Он беззаботно бросает свои догадки, равнодушный к тому, угодны ли они людям, будут ли они признаны уже сегодня или только через сто лет.

Он не беспокоится о том, написано ли это кем - нибудь до него или другие спишут у него; он думает и наблюдает так же непринуждённо и естественно, как живёт, говорит и пишет.

Этому свободному мыслителю никогда не приходило в голову искать спутников, последователей и учеников; его счастье в том, чтобы созерцать и созерцать всё глубже, думать и думать всё яснее.

Как всякая простая человеческая радость, радость его мышления щедра и общительна.

                                                                            из книги Стефана Цвейга - «Три певца своей жизни: Казанова, Стендаль, Толстой»
___________________________________________________________________________________________________________________________________________________________

(1) "je ne blame, ni approuve, j'observe" -  Я не порицаю, не одобряю, а только наблюдаю (франц.).
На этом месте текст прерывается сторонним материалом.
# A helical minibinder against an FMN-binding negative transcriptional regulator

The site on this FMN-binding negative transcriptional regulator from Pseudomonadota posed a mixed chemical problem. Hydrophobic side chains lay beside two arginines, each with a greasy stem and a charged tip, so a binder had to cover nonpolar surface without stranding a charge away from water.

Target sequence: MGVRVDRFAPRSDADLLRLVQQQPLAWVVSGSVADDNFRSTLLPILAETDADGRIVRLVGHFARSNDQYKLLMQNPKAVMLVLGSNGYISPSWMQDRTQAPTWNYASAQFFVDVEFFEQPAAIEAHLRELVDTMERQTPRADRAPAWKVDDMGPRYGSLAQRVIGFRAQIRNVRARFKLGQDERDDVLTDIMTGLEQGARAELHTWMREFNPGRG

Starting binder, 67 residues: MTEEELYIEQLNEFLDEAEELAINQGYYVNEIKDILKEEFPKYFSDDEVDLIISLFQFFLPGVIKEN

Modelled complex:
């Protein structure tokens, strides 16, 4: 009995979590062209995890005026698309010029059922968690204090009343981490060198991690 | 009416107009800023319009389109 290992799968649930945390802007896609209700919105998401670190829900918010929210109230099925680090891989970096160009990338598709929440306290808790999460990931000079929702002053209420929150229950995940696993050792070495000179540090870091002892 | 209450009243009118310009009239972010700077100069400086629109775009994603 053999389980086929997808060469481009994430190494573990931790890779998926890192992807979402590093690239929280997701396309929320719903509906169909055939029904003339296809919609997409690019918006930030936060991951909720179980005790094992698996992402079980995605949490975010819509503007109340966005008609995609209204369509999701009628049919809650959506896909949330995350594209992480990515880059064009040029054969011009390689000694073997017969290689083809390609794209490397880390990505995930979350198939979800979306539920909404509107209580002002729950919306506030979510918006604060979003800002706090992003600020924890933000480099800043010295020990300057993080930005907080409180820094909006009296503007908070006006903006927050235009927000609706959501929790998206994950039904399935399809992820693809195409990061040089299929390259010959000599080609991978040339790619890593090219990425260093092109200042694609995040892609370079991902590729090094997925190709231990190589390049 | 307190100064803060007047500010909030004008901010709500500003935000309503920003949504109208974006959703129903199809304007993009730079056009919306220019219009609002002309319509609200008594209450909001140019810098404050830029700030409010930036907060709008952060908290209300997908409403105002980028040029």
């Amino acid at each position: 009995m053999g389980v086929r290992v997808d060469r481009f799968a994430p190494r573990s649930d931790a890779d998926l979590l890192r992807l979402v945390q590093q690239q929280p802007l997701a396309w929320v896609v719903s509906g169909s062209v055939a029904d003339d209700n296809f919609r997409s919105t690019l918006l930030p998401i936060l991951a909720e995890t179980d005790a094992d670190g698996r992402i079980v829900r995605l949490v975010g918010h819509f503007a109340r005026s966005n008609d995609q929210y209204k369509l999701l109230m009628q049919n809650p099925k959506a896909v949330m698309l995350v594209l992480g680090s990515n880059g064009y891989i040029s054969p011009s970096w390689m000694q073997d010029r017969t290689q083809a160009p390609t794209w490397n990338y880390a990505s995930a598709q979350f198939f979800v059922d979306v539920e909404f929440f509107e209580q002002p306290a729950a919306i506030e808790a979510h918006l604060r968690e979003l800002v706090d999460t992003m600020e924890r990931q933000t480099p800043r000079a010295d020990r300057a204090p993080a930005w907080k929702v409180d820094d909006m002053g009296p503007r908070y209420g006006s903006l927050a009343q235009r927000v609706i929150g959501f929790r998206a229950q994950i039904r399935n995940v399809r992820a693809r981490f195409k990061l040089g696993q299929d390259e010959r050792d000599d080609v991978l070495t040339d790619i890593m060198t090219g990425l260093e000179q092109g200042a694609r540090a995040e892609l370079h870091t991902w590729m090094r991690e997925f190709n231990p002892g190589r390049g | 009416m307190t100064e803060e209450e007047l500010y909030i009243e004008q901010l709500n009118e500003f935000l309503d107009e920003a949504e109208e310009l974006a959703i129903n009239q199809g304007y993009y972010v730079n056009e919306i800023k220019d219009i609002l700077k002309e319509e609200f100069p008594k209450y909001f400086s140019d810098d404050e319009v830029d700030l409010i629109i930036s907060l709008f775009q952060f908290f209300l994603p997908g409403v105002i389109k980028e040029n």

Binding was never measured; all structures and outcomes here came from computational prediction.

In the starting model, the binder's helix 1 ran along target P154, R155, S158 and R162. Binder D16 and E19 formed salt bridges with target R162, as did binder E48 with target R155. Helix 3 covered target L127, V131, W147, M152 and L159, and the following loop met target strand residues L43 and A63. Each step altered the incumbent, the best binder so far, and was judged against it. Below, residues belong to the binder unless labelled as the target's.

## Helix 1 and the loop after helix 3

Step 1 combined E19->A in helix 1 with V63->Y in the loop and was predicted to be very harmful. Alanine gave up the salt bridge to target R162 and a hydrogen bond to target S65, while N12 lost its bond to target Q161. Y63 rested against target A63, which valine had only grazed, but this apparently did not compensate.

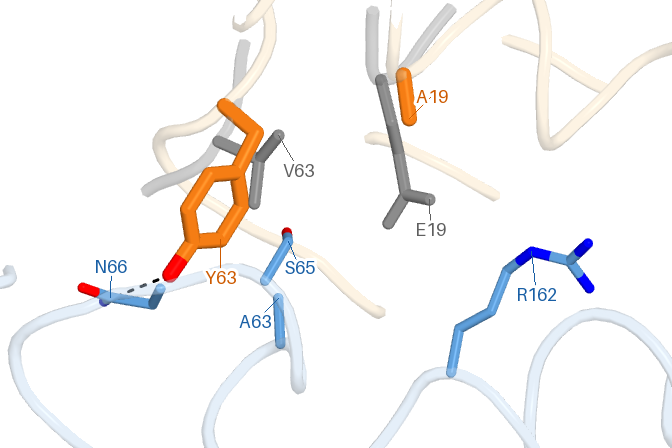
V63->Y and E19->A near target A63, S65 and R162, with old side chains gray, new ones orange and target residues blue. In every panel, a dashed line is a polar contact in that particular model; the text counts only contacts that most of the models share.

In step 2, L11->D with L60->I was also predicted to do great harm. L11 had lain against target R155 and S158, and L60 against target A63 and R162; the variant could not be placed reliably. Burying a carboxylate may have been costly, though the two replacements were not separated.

Примечание редактора.

(2) "Le coeur se fait moins sentir que comprendre" -  "Сердце скорее позволяет понять себя, чем почувствовать" (франц.). Примечание редактора.
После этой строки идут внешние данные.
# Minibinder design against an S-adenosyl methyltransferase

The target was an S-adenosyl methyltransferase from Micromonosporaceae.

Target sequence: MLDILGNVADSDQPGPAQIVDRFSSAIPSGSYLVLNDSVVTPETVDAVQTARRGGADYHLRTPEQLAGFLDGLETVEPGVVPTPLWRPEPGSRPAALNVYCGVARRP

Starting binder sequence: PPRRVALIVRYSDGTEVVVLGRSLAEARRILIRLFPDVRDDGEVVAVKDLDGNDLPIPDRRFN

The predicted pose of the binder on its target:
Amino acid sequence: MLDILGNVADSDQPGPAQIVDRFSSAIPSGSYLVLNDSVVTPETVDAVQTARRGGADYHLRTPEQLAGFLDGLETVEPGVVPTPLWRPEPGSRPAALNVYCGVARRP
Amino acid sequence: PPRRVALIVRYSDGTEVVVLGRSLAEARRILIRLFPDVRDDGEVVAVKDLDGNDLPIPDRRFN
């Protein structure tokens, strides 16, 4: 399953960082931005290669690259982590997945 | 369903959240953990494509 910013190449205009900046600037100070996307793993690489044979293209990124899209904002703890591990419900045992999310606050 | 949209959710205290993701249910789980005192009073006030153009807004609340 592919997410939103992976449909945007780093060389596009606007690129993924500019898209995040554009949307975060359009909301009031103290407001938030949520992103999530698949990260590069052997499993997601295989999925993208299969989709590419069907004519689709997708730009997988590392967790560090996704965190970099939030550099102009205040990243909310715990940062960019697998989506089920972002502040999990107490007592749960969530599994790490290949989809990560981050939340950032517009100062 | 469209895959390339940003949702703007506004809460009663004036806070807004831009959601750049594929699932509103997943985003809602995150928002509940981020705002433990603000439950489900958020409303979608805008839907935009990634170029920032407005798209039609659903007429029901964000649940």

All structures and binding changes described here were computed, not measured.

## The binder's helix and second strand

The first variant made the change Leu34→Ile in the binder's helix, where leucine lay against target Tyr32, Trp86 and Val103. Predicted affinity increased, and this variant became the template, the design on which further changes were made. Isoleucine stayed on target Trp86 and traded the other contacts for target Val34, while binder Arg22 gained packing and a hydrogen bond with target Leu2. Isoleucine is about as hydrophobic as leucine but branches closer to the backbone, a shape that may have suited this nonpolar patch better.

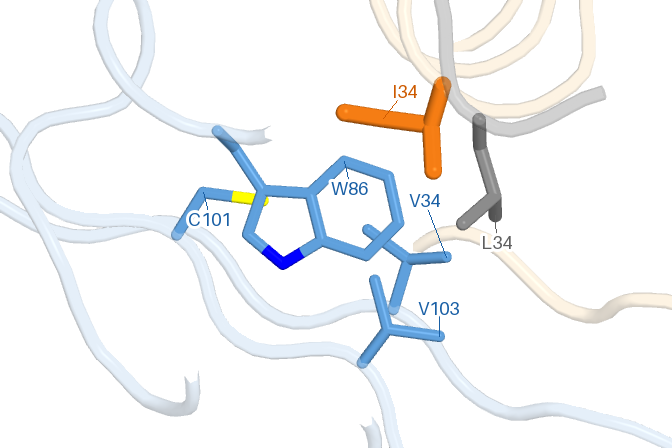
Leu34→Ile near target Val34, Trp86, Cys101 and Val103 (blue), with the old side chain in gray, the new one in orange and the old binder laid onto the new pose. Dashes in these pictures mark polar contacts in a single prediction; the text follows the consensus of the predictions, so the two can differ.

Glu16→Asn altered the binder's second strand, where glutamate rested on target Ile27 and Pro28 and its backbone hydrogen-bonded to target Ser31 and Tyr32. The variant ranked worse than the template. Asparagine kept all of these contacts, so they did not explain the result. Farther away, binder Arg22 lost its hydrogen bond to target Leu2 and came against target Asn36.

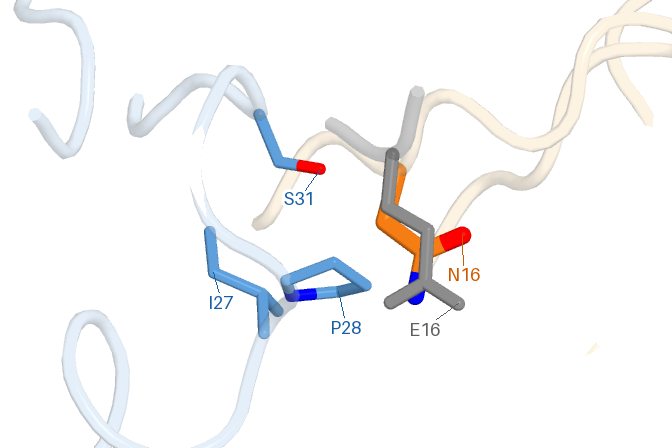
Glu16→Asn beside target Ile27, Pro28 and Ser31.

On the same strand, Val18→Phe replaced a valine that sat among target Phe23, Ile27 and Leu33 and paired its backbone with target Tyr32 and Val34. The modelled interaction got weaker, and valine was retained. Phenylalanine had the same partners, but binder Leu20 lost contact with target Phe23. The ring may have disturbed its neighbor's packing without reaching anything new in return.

(3) "Il n'y a de surement vrai, que les sensations" -  "Только ощущения наверняка обладают истинностью" (франц.). Примечание редактора.
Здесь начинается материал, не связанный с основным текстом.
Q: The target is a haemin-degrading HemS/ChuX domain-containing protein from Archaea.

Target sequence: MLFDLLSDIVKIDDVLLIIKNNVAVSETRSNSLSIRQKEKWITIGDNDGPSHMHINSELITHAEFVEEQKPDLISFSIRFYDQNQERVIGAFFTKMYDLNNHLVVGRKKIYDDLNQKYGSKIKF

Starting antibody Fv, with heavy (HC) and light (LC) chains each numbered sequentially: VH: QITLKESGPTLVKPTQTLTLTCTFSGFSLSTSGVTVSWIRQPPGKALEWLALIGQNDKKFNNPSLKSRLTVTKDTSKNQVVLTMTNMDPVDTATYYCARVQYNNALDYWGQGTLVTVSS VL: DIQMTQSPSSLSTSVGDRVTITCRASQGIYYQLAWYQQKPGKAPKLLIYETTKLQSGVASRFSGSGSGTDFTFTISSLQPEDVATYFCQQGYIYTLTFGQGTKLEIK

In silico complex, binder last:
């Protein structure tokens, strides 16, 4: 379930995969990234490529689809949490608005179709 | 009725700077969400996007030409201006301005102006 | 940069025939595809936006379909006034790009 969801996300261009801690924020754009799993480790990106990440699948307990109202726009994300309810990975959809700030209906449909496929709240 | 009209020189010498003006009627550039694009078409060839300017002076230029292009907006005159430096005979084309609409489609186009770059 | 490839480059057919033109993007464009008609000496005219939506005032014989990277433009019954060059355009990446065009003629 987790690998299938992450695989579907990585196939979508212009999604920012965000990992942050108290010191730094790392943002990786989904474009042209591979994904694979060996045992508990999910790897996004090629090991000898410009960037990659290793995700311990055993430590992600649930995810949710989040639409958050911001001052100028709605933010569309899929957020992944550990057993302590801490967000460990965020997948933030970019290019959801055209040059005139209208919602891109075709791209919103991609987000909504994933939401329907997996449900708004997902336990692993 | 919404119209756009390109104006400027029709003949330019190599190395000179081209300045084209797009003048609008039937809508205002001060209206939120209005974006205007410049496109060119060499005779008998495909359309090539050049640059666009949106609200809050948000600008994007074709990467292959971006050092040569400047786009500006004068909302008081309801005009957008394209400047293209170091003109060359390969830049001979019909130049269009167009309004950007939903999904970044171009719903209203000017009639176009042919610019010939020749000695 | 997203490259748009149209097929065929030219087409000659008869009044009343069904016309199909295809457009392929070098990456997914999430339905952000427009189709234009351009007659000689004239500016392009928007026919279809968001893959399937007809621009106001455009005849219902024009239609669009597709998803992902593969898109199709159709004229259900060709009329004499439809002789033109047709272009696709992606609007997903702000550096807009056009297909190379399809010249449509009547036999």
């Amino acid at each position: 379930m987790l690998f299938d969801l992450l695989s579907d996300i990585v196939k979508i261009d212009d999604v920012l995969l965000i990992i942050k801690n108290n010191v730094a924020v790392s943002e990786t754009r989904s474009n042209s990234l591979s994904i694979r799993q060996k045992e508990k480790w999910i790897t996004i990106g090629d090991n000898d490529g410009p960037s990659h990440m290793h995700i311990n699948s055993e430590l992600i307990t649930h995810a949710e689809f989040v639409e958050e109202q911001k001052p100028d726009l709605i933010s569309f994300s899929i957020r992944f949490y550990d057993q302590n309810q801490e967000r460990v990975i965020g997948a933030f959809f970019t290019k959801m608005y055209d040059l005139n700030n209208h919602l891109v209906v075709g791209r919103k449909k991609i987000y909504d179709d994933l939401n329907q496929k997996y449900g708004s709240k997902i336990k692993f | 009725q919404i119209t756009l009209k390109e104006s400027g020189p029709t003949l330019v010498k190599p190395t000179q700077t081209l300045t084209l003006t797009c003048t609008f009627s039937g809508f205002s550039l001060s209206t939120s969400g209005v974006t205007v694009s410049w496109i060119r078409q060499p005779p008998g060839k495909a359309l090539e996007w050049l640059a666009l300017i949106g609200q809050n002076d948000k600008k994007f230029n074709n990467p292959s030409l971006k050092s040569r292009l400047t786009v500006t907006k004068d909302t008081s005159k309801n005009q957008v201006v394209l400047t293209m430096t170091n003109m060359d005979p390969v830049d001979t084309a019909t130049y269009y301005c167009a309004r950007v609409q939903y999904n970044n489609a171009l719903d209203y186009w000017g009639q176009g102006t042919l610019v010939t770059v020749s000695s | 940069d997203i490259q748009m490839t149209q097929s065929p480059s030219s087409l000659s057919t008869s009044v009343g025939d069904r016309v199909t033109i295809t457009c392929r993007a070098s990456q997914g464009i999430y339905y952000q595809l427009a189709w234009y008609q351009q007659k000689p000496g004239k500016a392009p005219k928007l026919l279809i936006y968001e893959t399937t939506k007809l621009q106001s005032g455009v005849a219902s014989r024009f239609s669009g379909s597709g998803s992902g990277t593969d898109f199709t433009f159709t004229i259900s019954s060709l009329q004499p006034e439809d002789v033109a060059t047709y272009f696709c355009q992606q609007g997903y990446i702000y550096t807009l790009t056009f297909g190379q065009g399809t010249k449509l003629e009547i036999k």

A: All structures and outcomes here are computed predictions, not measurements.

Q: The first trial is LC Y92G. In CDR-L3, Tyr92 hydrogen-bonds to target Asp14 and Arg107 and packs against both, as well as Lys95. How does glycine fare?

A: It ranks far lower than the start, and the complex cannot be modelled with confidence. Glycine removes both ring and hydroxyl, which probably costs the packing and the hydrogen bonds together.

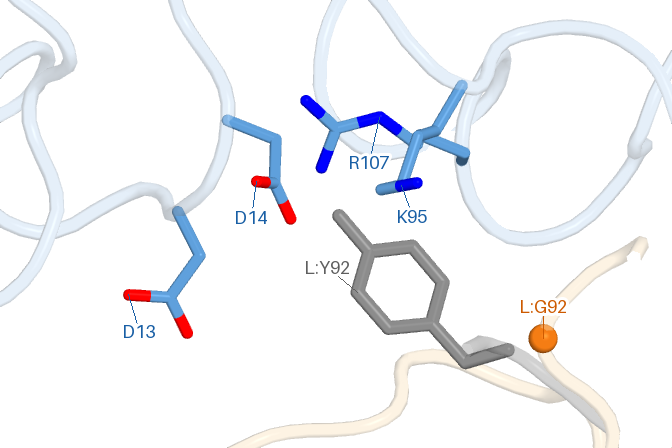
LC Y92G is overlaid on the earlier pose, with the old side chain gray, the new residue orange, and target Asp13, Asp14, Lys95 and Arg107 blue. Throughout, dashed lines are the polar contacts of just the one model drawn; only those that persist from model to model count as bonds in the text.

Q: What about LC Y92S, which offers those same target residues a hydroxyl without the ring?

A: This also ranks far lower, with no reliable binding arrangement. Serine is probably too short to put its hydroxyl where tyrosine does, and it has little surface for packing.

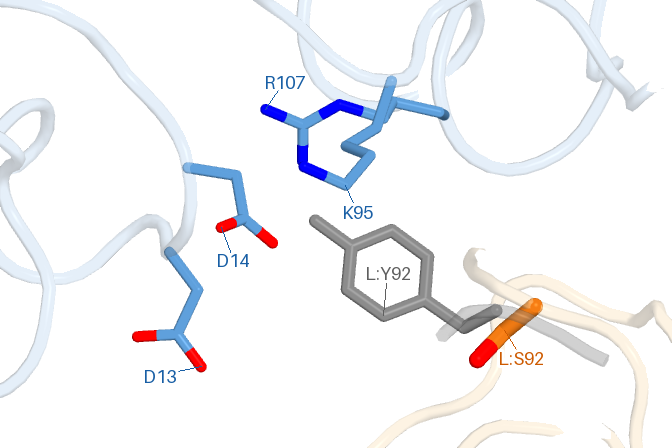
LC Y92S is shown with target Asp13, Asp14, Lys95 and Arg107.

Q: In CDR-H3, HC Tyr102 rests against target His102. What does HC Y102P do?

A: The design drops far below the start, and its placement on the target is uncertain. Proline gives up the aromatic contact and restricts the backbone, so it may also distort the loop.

(4) amour physique, amour - gout - Любовь чувственная, любовь - склонность (франц.). Примечание редактора.

(5) из одного вскользь брошенного им замечания о влиянии расы и среды на художника Тэн - Тэн Ипполит (1828 - 1893) - французский историк и теоретик искусства. Согласно его теории, развитие и характер искусства зависят от расы художника (в биологическом понимании), от эпохи и среды (под средой Тэн понимал географические и климатические условия страны). Примечание редактора.

(6) следуя в этом примеру своих французских предков: Паскаля, Шамфора, Ларошфуко, Вовенарга - Паскаль Блез (1623 - 1662) - великий философ и математик, автор книги "Мысли", представляющей собою, собственно, не сборник афоризмов, а наброски к незаконченной книге. Шамфор Никола - Себастиан - Рок (1741 - 1794) - французский писатель, автор книги "Максимы и мысли, характеры и анекдоты", сатирически изображающей нравы французского общества эпохи "старого режима". Ларошфуко Франсуа де (1613 - 1680) - французский писатель, автор блестящих "Размышлений, или Сентенций и моральных максим". Вовенарг Люк де Клапье (1715 - 1747) французский писатель, друг Вольтера, автор книги "Максимы". Примечание редактора.